BY A SURPRISING turn of events, however, the grandiose plan I just described never took off. Put another way, its implementation has been postponed – indefinitely for now.
This was because the DENR’s Forestland Management Project (FMP) came to my town and included Palabotan, the village that nurtured my childhood since I was three years old up to when I finished high school and left Dupax to take up the B.S. in Forestry at UPLB. So how could I say no?
As a game-changer, the FMP made me happy because it brought bright prospects for better government and community attention, at last, to the hills needing proper management and to the rivers whose health depends much on what happens to those hills.
It was my mother who broke the news to me. One day in 2013, I had just arrived from Baguio when she said, “Inka kitaen ni Lindo ta adda kano projectyo idiay pasto.” (Go see Lindo because you have a project in the pasto.)
The area was covered by a Pasture Lease Agreement. In the 1980s, Apong Pedro handed over its stewardship to my Uncle Atong (Liberato Pudiquet). For many years, I also had a number of my own cattle (branded C2 on one hip and Dpx on the other) grazing there up to the mid-1990s. But perhaps because the lease had reached the 50 years maximum (or maybe for other reasons I have yet to know), the permit has not been renewed.
In early 2013 the DENR initiated the formation of a people’s organization as part of the first phase of the FMP’s implementation in Palobotan, and I was listed as member along with my sisters.

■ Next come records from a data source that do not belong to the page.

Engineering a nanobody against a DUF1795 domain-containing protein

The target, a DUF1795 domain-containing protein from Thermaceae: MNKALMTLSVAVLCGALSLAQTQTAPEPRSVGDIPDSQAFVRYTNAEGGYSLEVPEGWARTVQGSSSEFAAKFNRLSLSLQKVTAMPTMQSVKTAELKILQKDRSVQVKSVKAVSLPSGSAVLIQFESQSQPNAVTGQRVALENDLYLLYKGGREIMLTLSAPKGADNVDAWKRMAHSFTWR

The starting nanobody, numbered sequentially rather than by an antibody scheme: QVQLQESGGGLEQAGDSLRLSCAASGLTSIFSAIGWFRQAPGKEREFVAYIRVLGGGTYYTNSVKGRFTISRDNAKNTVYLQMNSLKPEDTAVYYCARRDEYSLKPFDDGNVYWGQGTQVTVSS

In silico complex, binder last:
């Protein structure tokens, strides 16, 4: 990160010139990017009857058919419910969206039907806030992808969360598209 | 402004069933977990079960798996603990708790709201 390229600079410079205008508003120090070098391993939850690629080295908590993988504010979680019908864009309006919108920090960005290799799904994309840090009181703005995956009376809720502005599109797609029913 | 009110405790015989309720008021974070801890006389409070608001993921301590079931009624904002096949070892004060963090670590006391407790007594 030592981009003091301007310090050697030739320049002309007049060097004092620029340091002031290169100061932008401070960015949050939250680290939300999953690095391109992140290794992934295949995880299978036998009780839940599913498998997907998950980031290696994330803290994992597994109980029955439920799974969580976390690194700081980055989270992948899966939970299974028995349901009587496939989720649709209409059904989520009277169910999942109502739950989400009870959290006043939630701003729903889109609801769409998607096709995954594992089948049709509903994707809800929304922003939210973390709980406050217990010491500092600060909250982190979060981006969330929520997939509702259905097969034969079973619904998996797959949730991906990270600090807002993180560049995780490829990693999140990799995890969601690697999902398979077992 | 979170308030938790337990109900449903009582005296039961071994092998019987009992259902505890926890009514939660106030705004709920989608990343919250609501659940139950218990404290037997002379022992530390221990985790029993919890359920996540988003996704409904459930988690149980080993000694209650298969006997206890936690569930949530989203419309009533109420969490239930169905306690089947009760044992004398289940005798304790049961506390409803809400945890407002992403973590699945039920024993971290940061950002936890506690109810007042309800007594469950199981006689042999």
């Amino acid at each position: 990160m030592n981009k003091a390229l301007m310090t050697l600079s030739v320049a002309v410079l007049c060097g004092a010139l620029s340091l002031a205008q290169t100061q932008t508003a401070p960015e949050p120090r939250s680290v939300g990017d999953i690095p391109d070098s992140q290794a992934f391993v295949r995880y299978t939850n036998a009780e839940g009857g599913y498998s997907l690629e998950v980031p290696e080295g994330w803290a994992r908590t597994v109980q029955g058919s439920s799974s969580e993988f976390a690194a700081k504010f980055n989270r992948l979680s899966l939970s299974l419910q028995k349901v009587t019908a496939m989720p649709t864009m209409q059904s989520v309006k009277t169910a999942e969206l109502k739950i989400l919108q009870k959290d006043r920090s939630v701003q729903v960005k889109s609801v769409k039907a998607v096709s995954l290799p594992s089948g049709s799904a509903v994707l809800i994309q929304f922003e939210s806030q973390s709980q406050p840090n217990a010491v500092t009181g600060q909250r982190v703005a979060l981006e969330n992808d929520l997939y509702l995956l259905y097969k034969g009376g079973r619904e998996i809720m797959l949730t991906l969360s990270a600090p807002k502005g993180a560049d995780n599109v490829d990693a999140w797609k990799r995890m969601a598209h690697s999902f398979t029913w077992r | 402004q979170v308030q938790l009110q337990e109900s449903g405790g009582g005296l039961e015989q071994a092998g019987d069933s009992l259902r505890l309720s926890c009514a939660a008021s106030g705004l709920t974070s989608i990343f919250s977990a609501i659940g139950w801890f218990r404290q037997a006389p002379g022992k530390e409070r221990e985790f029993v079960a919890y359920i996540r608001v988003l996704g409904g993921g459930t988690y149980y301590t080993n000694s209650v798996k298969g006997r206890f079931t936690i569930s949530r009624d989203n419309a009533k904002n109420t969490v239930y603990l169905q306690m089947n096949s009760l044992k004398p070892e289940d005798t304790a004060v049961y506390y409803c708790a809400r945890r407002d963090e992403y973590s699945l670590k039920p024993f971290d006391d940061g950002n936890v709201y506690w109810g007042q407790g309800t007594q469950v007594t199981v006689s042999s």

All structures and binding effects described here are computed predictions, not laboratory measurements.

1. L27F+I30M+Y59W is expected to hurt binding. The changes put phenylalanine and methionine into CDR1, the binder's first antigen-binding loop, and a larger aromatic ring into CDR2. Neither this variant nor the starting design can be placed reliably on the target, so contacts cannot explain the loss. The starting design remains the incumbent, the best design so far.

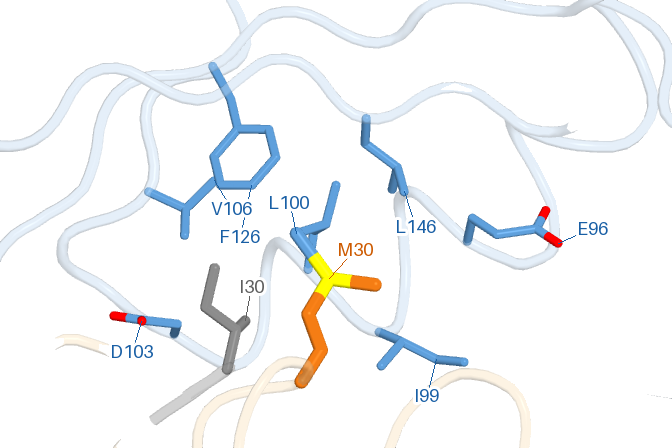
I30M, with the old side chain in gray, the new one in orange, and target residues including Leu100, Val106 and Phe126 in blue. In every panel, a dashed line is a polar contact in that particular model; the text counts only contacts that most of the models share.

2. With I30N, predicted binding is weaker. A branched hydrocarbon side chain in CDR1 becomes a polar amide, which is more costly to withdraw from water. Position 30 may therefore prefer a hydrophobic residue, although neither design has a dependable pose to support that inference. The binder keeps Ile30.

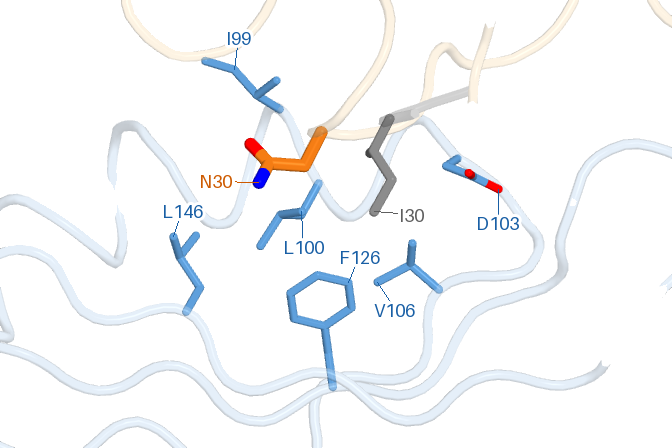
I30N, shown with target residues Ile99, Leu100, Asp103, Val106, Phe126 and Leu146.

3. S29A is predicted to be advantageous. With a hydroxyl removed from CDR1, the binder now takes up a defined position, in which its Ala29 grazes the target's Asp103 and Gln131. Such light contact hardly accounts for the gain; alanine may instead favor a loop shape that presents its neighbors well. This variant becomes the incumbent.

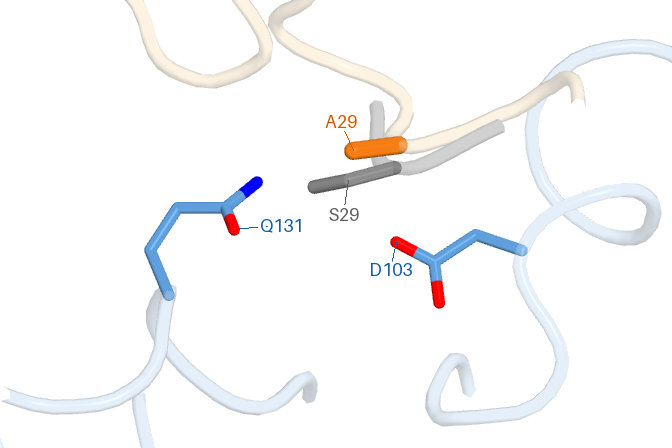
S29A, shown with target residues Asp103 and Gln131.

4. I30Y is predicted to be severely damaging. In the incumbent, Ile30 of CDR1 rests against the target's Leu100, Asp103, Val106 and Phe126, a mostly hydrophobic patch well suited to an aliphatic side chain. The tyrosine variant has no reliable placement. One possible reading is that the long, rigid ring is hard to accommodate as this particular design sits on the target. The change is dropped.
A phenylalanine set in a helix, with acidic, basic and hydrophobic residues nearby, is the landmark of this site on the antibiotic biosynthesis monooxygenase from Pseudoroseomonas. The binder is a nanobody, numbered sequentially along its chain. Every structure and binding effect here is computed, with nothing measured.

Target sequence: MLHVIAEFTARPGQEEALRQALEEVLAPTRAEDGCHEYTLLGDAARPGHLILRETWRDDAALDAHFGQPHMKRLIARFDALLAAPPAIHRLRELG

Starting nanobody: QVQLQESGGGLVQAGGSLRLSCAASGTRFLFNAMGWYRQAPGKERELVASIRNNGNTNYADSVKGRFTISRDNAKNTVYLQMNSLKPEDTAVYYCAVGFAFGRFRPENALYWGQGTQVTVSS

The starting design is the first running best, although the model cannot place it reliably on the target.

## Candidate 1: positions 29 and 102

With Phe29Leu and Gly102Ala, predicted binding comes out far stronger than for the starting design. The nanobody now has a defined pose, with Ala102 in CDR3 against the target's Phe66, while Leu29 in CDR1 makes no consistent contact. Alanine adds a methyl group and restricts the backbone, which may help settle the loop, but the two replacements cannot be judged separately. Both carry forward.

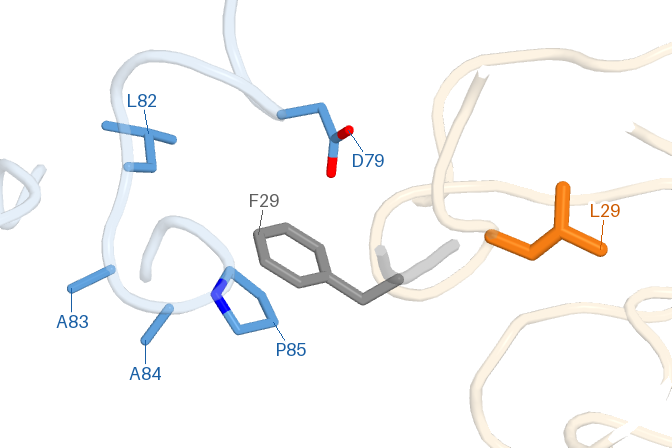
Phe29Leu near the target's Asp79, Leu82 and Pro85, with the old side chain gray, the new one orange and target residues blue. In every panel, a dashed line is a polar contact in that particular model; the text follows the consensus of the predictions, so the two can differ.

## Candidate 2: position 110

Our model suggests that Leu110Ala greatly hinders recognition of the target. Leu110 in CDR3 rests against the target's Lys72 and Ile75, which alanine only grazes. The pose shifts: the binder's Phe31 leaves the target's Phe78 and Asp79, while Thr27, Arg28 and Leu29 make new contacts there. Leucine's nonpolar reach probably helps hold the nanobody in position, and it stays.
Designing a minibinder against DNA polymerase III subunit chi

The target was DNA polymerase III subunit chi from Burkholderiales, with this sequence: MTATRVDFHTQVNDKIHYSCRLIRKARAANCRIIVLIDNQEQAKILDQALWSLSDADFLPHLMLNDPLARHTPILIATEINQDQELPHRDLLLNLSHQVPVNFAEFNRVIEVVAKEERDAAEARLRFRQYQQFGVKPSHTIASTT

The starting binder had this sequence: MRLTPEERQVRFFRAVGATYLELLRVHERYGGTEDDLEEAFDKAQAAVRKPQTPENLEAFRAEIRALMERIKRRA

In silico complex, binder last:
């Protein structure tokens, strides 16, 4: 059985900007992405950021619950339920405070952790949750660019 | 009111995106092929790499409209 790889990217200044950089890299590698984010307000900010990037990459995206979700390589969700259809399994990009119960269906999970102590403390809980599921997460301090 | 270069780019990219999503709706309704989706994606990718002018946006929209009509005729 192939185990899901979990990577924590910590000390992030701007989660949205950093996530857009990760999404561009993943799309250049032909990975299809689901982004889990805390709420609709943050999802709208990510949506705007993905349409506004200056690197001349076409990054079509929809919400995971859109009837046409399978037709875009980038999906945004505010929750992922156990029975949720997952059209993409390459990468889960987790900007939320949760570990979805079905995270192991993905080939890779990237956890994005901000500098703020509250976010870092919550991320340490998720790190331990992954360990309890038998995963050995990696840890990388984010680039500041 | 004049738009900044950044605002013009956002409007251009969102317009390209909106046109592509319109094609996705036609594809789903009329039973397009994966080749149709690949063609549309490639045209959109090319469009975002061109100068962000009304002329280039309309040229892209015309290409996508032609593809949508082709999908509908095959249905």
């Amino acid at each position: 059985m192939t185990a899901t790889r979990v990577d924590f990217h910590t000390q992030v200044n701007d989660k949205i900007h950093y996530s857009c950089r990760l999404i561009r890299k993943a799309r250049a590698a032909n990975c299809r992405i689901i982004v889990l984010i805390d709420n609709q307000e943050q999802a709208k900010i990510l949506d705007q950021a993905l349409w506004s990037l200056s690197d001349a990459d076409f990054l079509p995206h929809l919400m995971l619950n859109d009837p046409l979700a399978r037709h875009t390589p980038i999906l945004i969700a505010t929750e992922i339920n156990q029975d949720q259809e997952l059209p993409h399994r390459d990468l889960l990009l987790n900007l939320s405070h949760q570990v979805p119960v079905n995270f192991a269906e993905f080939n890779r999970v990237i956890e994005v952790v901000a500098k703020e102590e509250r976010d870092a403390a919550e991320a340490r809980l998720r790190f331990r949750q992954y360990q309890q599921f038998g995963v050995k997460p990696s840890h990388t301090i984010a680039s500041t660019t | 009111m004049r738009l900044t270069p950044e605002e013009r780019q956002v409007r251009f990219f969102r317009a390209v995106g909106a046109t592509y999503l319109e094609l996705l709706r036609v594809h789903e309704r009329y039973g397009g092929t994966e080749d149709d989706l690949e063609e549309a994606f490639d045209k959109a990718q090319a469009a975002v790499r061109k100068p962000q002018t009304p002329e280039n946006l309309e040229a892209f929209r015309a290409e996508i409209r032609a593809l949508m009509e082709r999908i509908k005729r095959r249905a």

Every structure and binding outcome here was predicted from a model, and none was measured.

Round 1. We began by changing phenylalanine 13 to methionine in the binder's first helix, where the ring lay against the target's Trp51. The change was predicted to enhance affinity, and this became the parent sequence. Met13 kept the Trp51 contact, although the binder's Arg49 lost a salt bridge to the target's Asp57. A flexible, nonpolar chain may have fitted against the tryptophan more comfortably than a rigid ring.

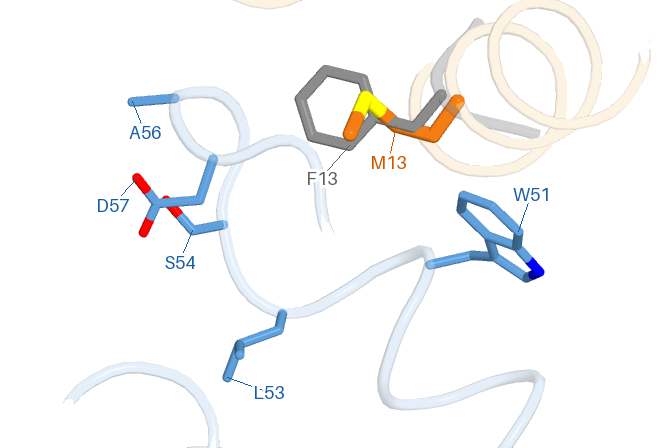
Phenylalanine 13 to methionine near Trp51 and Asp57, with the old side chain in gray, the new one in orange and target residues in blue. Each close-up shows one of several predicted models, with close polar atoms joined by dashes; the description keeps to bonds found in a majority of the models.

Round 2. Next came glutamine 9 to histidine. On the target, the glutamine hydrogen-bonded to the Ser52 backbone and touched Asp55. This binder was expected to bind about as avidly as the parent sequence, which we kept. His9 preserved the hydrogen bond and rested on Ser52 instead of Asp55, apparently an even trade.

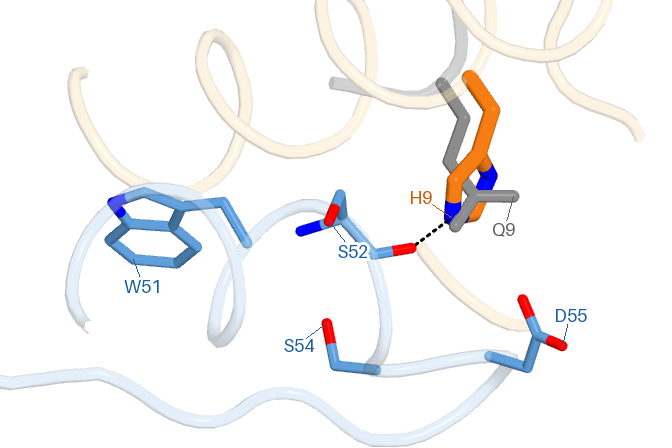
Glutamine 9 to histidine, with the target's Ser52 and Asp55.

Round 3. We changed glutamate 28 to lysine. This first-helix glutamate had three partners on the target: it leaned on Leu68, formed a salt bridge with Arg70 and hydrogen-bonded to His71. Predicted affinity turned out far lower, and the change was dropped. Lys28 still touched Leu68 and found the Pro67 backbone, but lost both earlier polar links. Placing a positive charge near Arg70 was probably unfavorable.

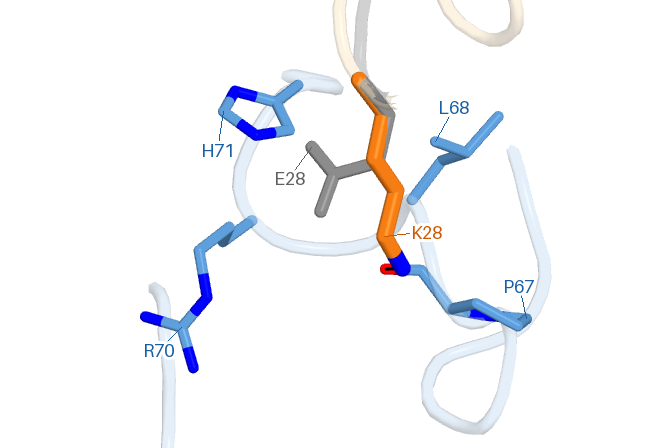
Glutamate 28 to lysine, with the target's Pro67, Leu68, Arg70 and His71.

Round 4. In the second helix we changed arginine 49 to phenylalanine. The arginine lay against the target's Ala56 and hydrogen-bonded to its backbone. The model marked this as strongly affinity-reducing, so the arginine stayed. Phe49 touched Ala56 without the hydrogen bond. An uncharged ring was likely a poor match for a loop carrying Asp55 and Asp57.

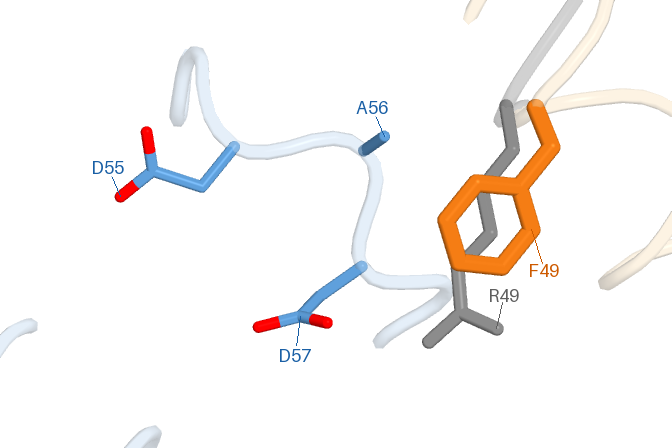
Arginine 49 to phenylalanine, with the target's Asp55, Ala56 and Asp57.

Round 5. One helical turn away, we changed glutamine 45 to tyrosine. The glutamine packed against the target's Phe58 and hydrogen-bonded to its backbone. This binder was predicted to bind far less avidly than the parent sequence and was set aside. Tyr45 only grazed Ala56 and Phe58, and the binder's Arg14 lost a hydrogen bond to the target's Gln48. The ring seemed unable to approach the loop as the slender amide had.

IT CAME OUT that Insan Lindo was elected as head of the Palabotan Agroforest Development Association Inc., one of the four people’s organizations in Dupax del Sur with whom the DENR is working closely to achieve its FMP’s goals. It initially had more than 200 members but over the years almost half shied away from the association’s activities because of difficulty with their annual dues.
In PADAI’s first general meeting, Presidente Lindo asked me to give a talk. I introduced myself as a "playing coach" for the association and someone who was already in Palabotan when it was not yet a barangay but merely a sitio called I-iyo.
I mentioned that my father was a pioneer teacher in the local school when it was still only for a few Grades 1 and 2 pupils and, recalling my father’s stories, the classroom was a kamarin (hut bigger than a kalapaw) with thatched cogon roof, walls of tinidtid a kawayan, and bamboo benches instead of wooden desks.
I also went into an animated remembering of the Palabotan that I knew while growing up. The big and haunted pakak (antipolo) tree and the anaw (anahaw) palm over there… the birds like the tariktik that laughed on top of the kallautit (kalumpit) tree above the Raza sisters’ house… the dadapilan (carabao-powered sugarcane crusher) on the spot where the barangay hall now stands… how my Apong Pedro didn’t have to go too far to find wood for making into carabao yoke and al-o (pestle for pounding rice)… and how I often went with my grandmother Feliza (who I called Inang) to get roots of a shrub on a hill near the pasto to use as pannig-an (prophylactic infusion) for the mothers who would seek her expertise as the only barefoot midwife in the village.
Venue of the meeting was the barangay hall the window of which offered a view of the hills in the ballasiw (other side of the river) and, luckily, I also remembered an interesting thing. So, pointing to the hills, I told the audience that when I was small the hills over there were kalbo. Why? Because they had been burned every summer to renew the pan-aw, tanglad and other grasses for cows and carabaos. But now the hills look beautiful because of the efforts of Manong Sixto Badua, a fellow forester who planted rambutan, coffee, lukban, mangga, langka. “Adda pay durian, sir!” added one of the P.O.’s officers.
I think I also mentioned that if Sixto could do that, there should be no reason why we could not also do it in our part of Palabotan. I added that when the trees would grow big and bear fruits, who else will benefit from them but the children of Palabotan?